• PROBLEM DESCRIPTION:
A stretch of the entries below is to be set down exactly, running from the line with "Where do they meet?" through the line with "Tutor: A large", both included, and no other line.

**** SUPPLIED INFORMATION

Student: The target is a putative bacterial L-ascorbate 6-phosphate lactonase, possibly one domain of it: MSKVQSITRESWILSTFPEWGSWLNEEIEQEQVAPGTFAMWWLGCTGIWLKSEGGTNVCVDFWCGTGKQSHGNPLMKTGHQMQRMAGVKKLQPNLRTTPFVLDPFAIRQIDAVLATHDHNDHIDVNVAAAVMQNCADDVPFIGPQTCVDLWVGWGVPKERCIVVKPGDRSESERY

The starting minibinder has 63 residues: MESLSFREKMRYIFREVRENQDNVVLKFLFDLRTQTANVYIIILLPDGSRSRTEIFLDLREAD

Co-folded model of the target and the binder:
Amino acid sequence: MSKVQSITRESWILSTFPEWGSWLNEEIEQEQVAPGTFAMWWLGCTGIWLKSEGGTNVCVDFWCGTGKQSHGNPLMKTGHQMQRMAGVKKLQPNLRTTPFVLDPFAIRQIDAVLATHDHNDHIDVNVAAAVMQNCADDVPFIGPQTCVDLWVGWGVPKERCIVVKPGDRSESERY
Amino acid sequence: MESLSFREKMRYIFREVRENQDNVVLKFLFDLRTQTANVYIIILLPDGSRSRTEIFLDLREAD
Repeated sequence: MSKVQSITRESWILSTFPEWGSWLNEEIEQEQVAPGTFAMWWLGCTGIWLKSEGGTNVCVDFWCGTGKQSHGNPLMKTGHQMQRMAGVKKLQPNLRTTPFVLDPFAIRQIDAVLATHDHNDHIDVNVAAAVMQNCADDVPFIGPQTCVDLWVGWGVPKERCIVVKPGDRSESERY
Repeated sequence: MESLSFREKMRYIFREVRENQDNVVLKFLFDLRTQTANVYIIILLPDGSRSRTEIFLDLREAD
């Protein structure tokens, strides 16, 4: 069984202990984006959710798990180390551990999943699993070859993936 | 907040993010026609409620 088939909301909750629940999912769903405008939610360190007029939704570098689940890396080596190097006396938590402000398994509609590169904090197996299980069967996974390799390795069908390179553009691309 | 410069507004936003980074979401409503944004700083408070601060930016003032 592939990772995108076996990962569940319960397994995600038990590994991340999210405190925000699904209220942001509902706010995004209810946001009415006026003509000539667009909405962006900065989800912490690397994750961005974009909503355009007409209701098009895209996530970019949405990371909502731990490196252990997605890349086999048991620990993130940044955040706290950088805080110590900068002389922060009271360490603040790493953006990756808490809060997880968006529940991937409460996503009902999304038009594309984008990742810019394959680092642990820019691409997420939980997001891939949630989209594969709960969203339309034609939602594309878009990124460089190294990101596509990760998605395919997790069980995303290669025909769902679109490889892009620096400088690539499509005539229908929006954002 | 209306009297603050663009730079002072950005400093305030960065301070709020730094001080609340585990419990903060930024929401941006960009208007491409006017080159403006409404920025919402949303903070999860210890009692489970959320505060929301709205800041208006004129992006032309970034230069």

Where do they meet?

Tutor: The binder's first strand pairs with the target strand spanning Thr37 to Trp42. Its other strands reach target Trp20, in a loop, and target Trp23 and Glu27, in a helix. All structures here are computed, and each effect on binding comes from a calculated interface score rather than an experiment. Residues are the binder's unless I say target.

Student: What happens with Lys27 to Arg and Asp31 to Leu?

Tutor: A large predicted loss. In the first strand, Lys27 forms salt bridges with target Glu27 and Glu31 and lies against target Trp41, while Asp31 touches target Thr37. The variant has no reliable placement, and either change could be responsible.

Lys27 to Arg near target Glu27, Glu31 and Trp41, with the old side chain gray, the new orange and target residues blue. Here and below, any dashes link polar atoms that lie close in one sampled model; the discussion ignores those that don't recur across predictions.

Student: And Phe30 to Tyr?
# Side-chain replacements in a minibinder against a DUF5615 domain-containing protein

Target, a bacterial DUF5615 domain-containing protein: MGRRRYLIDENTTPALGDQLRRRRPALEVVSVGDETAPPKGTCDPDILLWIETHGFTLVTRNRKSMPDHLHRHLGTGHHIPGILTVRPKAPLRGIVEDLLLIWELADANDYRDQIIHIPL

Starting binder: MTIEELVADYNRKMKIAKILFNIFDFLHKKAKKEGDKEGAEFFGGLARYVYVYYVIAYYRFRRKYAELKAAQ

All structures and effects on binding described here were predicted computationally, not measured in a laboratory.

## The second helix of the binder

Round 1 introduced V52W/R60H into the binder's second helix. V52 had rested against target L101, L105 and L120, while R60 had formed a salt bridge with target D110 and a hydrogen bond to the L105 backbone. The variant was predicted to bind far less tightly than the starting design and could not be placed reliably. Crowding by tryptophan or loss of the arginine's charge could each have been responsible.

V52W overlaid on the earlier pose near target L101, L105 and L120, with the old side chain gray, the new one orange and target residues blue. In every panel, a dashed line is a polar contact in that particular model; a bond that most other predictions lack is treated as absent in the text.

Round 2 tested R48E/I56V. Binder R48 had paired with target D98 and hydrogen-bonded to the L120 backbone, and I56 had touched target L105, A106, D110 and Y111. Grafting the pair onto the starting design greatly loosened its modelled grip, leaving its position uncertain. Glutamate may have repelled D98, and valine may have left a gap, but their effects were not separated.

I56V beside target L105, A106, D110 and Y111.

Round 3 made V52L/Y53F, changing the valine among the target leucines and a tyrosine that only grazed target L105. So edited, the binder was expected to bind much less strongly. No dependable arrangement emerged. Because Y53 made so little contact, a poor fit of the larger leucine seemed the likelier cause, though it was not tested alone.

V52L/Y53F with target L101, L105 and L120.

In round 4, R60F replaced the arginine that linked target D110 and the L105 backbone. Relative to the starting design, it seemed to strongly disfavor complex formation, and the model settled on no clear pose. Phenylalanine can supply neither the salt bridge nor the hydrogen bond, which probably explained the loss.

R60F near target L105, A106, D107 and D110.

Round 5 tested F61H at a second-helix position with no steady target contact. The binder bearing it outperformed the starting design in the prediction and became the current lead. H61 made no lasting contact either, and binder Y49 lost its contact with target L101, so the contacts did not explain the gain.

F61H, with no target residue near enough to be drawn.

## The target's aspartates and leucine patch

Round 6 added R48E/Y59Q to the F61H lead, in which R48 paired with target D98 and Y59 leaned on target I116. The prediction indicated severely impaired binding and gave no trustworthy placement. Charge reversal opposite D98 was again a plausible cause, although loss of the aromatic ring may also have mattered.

********

• OUTPUT OF THE EXERCISE:
Where do they meet?

Tutor: The binder's first strand pairs with the target strand spanning Thr37 to Trp42. Its other strands reach target Trp20, in a loop, and target Trp23 and Glu27, in a helix. All structures here are computed, and each effect on binding comes from a calculated interface score rather than an experiment. Residues are the binder's unless I say target.

Student: What happens with Lys27 to Arg and Asp31 to Leu?

Tutor: A large predicted loss. In the first strand, Lys27 forms salt bridges with target Glu27 and Glu31 and lies against target Trp41, while Asp31 touches target Thr37. The variant has no reliable placement, and either change could be responsible.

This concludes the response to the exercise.